殺一個人是死罪,殺一百個人,也是死罪。
既然如此,不如多少幾個也算是夠本了。
婦女們一聽,果然是這個道理。
反正都是死路一條,還有什麼可怕的呢?
既然如此,不如徹徹底底發洩一番壓抑已久的齷齪氣。
當一個群體集體陷入瘋狂時,那戰鬥力是非常驚人的。
平素軟弱無力的婦女們,忽然一個個變得兇悍無比,爆發出了令人震驚的戰鬥力。
她們先只是殺那些殺了原配的男人,接著,男人們反抗,她們便開始殺任何膽敢反抗的男人。
再然後,就成了男女之間一場性別大廝殺。
她們開始肆無忌憚地殺戮所有男人——先是殺陌生男人和大街上的男子,接著開始殺隔壁的男人,最後才是自己家裡的男子:從丈夫蔓延到父親、兒子……
已經作威作福自以為高人一等的男子們,完全低估了妻子們的憤怒,最初,他們以為她們不過是醋娘子而已,發洩一番就好了。
畢竟,顓頊大帝統治時期,將男人們的地位提拔得那麼高,早已讓他們形成了一種錯覺:這些軟弱的女人幹得成什麼大事?
當然,他們更忽略了天后——他們早已忘記了,在冷宮許久的天后女祿,曾經是一位赫赫有名的女戰神。

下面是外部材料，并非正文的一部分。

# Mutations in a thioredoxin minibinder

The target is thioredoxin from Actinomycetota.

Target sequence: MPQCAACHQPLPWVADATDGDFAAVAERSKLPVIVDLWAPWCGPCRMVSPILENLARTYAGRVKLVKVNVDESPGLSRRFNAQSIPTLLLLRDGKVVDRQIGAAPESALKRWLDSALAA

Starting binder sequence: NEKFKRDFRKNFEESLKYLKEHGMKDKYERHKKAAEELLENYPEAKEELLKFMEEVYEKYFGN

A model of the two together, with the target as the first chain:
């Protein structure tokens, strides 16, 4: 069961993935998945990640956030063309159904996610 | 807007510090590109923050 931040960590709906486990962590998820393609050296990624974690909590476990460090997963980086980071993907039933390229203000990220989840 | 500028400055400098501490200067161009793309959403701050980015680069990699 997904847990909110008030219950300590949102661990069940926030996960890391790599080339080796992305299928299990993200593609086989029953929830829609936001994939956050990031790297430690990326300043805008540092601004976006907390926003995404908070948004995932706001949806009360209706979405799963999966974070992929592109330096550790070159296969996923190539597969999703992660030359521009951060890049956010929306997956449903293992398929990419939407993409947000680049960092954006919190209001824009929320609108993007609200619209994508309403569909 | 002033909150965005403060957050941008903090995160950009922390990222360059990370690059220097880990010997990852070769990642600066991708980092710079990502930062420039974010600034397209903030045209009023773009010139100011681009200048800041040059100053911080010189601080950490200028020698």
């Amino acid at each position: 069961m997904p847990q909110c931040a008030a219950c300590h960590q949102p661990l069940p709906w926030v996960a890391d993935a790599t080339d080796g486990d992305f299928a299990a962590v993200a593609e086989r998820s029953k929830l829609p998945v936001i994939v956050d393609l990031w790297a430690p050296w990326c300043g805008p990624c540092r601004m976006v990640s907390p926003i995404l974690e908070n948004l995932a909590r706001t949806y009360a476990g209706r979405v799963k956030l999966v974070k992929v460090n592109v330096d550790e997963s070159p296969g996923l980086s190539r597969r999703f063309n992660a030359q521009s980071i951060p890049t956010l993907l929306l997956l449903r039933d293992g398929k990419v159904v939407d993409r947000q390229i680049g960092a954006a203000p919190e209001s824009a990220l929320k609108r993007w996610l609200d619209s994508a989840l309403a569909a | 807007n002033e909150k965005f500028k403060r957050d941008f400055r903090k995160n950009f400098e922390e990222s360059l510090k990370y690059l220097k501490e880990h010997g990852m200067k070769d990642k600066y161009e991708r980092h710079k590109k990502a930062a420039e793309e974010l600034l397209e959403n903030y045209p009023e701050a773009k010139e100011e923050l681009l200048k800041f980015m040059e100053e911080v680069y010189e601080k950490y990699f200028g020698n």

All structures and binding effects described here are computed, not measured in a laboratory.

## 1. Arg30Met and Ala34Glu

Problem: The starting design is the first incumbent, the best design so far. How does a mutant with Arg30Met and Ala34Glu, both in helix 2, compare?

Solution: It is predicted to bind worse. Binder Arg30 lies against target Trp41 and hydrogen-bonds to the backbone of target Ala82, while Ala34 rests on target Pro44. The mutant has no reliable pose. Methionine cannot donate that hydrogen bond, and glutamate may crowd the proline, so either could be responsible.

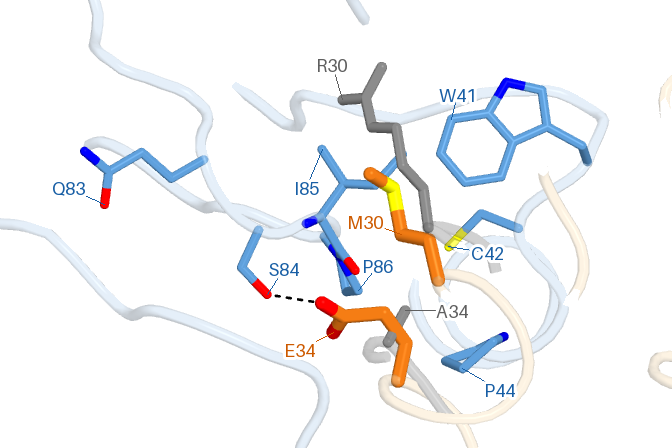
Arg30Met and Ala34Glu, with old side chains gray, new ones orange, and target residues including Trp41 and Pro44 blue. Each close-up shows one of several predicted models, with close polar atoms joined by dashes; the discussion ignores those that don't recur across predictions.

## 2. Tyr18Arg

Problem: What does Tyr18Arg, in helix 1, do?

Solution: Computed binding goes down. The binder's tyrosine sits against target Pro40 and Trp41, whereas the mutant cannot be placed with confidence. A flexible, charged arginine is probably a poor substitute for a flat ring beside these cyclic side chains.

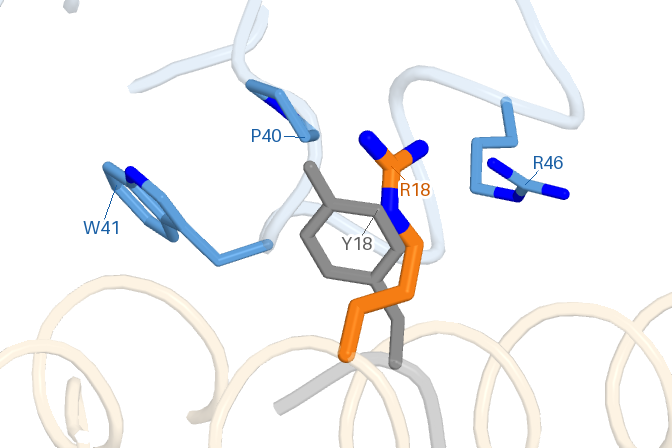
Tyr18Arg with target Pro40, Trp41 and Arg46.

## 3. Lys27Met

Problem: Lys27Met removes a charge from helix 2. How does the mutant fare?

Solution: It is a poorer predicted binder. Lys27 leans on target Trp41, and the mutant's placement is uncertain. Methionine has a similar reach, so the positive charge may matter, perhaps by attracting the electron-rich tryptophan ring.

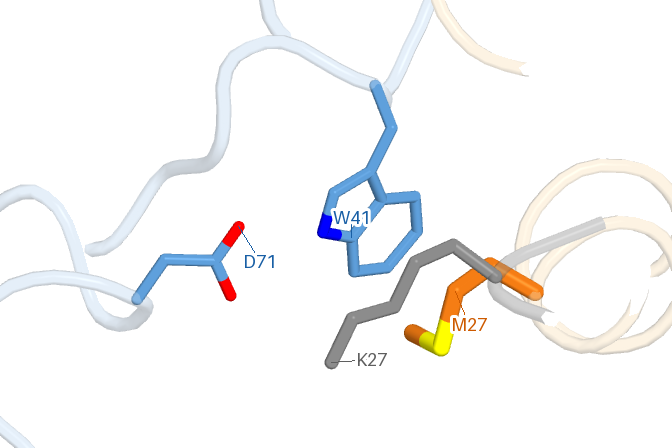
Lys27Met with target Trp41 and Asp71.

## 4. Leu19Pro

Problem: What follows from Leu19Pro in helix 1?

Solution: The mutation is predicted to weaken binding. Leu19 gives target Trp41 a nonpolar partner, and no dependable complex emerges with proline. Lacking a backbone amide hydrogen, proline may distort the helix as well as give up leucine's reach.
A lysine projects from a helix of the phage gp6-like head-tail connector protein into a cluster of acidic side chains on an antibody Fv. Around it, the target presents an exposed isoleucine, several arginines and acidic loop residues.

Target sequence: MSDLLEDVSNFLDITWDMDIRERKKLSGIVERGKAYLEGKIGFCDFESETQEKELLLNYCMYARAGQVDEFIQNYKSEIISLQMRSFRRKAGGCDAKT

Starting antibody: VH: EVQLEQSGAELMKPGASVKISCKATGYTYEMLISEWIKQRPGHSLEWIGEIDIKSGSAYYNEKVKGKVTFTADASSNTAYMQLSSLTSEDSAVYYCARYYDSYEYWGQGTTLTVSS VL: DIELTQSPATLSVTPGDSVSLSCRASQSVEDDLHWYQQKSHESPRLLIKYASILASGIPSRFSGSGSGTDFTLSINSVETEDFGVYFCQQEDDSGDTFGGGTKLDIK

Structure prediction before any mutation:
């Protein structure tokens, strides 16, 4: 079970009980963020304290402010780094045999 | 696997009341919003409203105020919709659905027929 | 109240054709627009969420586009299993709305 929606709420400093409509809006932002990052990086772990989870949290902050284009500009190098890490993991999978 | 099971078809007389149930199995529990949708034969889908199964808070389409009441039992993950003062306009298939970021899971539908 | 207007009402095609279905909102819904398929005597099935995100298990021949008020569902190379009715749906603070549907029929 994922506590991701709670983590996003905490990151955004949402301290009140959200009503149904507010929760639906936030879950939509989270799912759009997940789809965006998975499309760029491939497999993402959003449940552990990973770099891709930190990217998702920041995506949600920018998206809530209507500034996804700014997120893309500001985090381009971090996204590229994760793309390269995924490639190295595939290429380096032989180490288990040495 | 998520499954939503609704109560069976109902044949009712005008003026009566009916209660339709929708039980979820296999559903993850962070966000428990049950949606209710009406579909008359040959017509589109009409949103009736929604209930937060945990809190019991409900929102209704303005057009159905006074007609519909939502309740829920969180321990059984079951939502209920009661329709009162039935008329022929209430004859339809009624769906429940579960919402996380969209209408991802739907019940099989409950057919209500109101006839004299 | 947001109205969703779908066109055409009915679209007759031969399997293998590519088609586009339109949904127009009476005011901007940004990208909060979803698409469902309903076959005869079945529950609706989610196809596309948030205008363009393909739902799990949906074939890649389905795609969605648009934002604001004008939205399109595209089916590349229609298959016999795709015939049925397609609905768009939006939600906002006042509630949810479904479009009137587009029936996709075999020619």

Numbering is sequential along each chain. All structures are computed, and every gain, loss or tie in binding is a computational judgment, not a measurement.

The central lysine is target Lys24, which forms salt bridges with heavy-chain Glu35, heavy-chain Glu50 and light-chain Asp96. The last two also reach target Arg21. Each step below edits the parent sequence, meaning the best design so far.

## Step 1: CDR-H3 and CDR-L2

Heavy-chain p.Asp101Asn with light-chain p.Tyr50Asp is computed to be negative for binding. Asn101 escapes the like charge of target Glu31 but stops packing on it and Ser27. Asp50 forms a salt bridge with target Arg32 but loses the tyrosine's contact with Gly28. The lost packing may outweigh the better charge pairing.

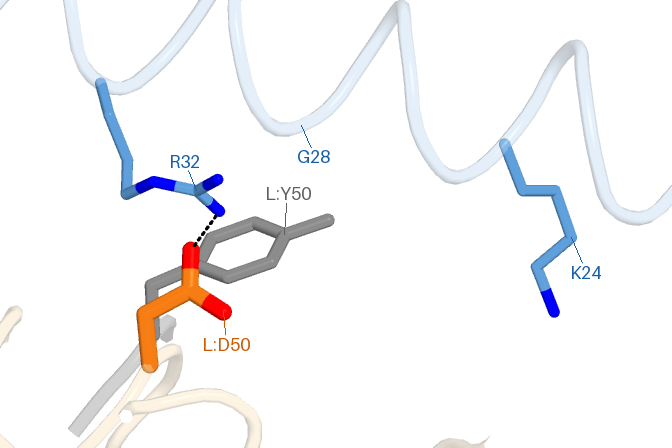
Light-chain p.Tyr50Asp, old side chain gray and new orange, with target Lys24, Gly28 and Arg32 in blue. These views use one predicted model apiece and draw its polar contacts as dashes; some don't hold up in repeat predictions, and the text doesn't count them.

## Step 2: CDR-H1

早在和顓頊大帝成親之前,女祿曾經率領大軍,殺伐四方。
而且,女祿可不是一直受壓抑長大的一代,她出生於女性地位很高的黃金一代。
現在,率領一群婦女作戰,更是熟門熟路。
這女戰神不出手則已,一出手,便是絕殺。
殺紅了眼的女人們已經徹底失去了理智:不光是負心漢,接著還是城裡的老者、少年以及素不相識的陌路人。
但凡男子,殺無赦。
殺到最後,全體婦女都成了女戰士了。
從殺人立威,變成了殺絕一個性別。
女祿娘娘說:大罪已經犯下了,都到這地步了,如果我們不殺絕這全城的男人,他們就會殺絕我們。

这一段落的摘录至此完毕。